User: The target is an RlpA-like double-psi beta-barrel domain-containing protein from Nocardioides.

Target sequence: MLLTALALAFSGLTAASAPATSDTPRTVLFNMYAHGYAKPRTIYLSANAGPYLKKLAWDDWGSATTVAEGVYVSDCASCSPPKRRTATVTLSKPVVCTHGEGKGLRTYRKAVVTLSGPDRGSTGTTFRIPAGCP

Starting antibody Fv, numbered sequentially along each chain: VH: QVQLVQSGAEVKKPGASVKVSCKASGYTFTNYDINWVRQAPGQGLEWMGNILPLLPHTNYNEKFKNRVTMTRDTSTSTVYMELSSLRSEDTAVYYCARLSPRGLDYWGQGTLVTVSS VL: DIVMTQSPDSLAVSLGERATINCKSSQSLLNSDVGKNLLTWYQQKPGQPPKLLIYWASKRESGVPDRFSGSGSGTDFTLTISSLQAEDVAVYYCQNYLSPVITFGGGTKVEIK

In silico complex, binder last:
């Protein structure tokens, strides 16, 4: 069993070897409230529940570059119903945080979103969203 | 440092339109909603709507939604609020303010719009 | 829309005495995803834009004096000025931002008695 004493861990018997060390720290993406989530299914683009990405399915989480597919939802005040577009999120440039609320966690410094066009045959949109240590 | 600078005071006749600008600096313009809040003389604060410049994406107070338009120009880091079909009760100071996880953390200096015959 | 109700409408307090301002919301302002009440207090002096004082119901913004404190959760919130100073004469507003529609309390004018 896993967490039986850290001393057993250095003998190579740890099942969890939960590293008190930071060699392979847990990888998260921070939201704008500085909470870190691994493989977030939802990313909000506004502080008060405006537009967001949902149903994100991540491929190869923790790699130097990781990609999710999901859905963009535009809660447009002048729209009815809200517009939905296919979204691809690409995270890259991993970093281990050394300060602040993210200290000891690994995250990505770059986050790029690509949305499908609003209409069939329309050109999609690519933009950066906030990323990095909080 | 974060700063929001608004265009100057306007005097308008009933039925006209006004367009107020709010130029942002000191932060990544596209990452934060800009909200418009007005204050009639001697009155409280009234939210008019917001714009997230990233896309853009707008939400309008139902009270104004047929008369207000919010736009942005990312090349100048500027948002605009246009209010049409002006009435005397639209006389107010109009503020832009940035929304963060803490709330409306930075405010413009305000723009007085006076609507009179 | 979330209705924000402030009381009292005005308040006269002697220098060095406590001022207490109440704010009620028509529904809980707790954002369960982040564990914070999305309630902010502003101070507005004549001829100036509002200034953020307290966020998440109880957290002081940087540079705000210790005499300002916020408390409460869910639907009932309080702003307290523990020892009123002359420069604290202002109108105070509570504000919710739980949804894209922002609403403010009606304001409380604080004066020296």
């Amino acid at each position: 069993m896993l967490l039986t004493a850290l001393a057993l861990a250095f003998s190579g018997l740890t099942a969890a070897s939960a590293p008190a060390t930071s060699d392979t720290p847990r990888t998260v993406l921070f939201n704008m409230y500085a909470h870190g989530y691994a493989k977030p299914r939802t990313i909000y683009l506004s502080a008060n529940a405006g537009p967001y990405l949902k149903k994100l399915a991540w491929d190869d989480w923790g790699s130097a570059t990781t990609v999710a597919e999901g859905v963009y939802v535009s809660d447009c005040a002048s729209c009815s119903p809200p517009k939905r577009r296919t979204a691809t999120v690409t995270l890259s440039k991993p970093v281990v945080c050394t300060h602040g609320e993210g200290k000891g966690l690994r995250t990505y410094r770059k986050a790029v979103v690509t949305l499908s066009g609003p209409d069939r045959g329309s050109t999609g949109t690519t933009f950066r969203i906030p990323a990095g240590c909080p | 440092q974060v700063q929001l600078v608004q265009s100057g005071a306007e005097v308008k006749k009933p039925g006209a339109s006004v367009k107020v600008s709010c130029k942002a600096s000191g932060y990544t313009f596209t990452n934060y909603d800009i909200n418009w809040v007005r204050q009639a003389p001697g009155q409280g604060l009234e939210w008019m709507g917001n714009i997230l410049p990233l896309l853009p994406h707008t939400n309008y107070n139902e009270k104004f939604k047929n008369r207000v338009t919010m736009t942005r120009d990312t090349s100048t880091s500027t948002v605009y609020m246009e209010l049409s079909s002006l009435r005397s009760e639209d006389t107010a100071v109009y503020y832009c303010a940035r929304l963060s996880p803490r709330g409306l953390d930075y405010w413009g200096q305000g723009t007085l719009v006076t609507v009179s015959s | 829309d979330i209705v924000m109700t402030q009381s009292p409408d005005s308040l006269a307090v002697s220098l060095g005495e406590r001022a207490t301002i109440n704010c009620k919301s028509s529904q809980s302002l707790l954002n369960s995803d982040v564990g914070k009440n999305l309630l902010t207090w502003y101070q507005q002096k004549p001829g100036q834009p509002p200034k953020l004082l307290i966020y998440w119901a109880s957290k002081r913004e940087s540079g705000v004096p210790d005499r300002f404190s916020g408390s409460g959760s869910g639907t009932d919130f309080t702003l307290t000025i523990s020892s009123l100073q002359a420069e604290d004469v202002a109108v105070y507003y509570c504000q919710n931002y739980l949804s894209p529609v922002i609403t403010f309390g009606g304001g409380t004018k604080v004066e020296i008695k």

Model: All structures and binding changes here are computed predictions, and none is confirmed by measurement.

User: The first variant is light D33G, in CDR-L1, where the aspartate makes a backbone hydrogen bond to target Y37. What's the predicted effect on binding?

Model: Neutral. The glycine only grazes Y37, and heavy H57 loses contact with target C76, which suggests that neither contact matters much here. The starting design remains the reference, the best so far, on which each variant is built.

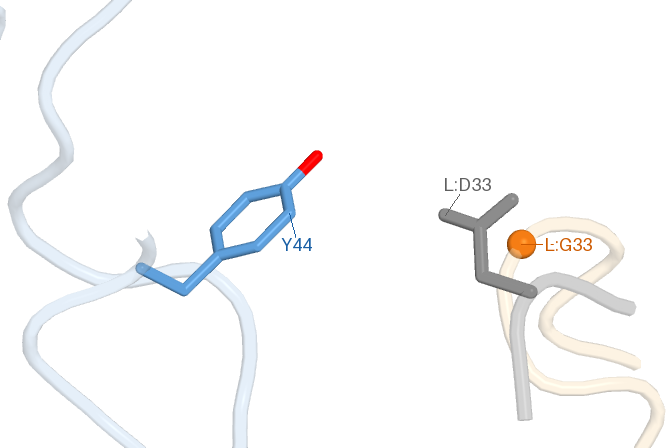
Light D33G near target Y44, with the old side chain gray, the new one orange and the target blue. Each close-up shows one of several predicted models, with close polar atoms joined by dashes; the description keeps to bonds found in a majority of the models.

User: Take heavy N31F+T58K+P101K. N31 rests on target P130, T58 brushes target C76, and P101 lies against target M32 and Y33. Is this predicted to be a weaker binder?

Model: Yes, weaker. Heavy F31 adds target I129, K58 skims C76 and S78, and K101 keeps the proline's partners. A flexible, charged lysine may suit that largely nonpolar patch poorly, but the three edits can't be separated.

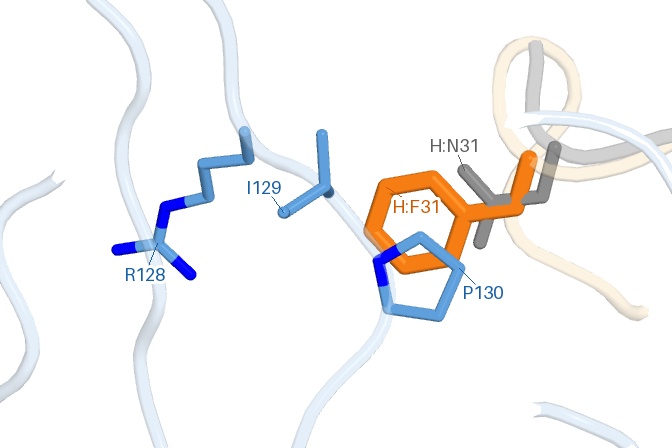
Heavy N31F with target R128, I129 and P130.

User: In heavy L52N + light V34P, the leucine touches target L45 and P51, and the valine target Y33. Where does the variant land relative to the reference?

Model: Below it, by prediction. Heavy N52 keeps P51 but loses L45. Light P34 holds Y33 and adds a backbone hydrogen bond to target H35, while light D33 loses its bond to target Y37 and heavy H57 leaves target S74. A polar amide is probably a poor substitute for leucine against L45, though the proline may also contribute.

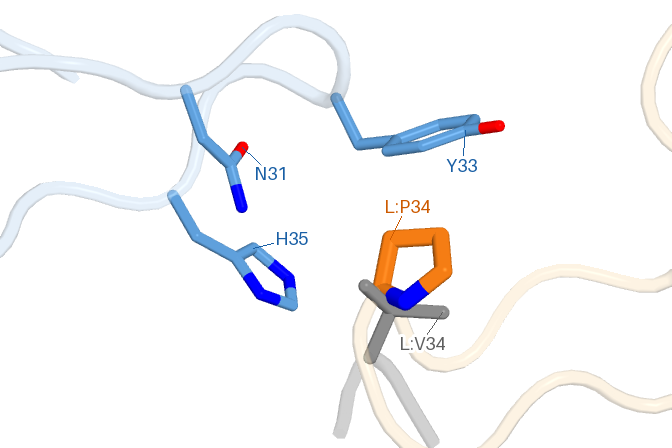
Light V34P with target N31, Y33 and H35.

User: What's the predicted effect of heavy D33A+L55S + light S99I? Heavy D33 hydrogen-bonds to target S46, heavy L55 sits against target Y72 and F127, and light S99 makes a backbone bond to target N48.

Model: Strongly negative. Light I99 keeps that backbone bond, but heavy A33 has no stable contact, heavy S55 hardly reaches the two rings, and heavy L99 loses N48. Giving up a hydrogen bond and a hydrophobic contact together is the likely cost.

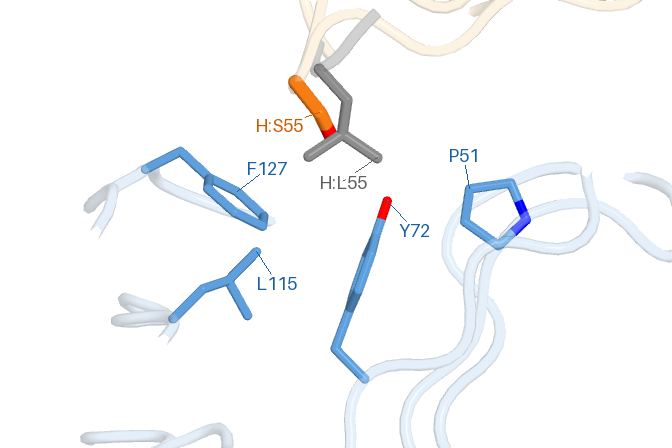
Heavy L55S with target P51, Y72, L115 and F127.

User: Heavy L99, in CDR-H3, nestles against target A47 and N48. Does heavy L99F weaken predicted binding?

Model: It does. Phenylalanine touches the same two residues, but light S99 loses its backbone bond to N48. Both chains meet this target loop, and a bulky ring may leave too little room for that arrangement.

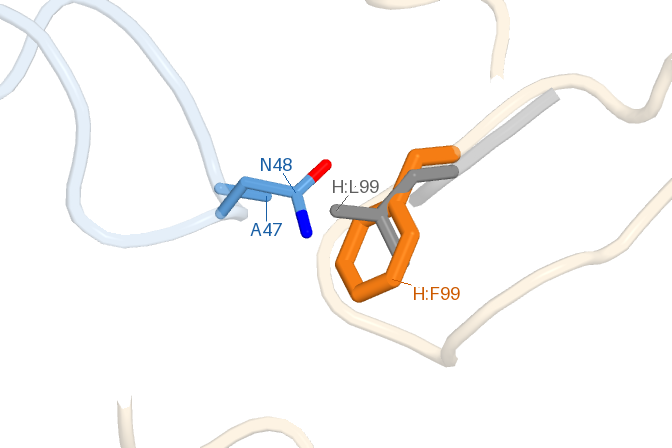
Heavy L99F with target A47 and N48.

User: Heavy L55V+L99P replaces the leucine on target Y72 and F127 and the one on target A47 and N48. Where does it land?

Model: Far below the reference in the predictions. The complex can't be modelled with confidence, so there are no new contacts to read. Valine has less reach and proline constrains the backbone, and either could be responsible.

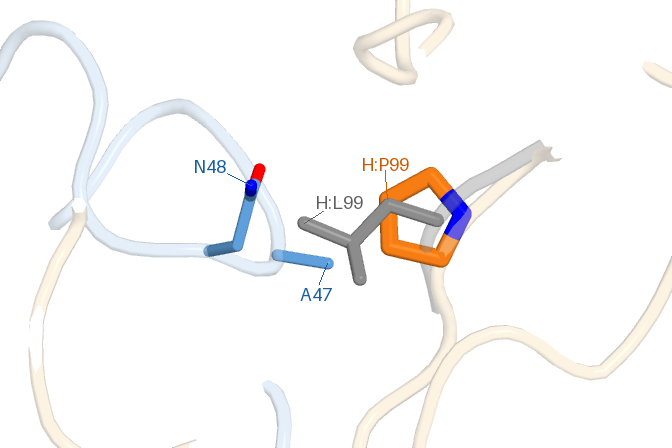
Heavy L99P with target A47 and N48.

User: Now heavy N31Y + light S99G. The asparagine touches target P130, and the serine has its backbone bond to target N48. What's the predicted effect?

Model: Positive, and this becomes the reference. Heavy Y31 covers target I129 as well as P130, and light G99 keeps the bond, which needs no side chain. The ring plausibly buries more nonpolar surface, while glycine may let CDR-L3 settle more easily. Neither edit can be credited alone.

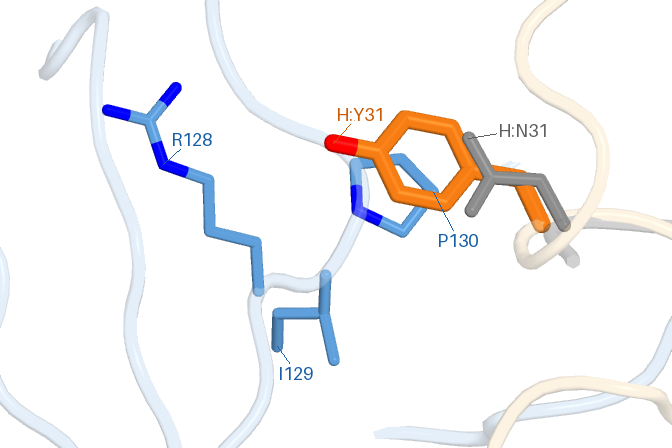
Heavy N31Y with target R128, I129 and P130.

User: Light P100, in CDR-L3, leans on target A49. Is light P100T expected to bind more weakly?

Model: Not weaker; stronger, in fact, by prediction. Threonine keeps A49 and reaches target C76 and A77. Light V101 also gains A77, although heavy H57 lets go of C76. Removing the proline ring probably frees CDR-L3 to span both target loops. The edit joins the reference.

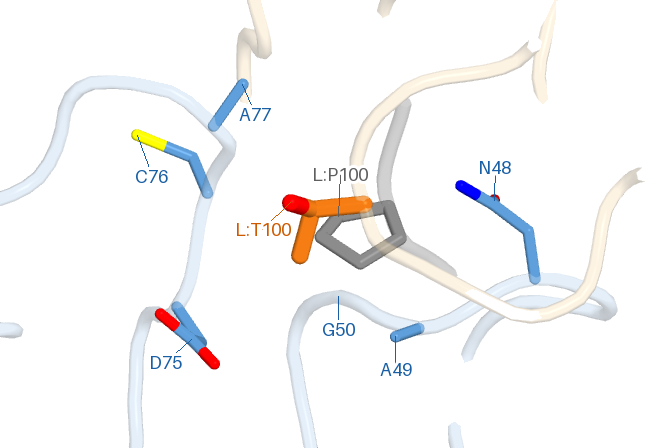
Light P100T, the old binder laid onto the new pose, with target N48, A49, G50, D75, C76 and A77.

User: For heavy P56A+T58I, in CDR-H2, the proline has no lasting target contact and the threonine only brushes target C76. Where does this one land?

Task to carry out.
Using the data above, set down each line from the line with "Model: Neutral. The" to the line with "Heavy N31F with target R128, I129 and P130." exactly, both ends included, and leave the pictures behind. Nothing else belongs.

Exercise answer.
Model: Neutral. The glycine only grazes Y37, and heavy H57 loses contact with target C76, which suggests that neither contact matters much here. The starting design remains the reference, the best so far, on which each variant is built.

Light D33G near target Y44, with the old side chain gray, the new one orange and the target blue. Each close-up shows one of several predicted models, with close polar atoms joined by dashes; the description keeps to bonds found in a majority of the models.

User: Take heavy N31F+T58K+P101K. N31 rests on target P130, T58 brushes target C76, and P101 lies against target M32 and Y33. Is this predicted to be a weaker binder?

Model: Yes, weaker. Heavy F31 adds target I129, K58 skims C76 and S78, and K101 keeps the proline's partners. A flexible, charged lysine may suit that largely nonpolar patch poorly, but the three edits can't be separated.

Heavy N31F with target R128, I129 and P130.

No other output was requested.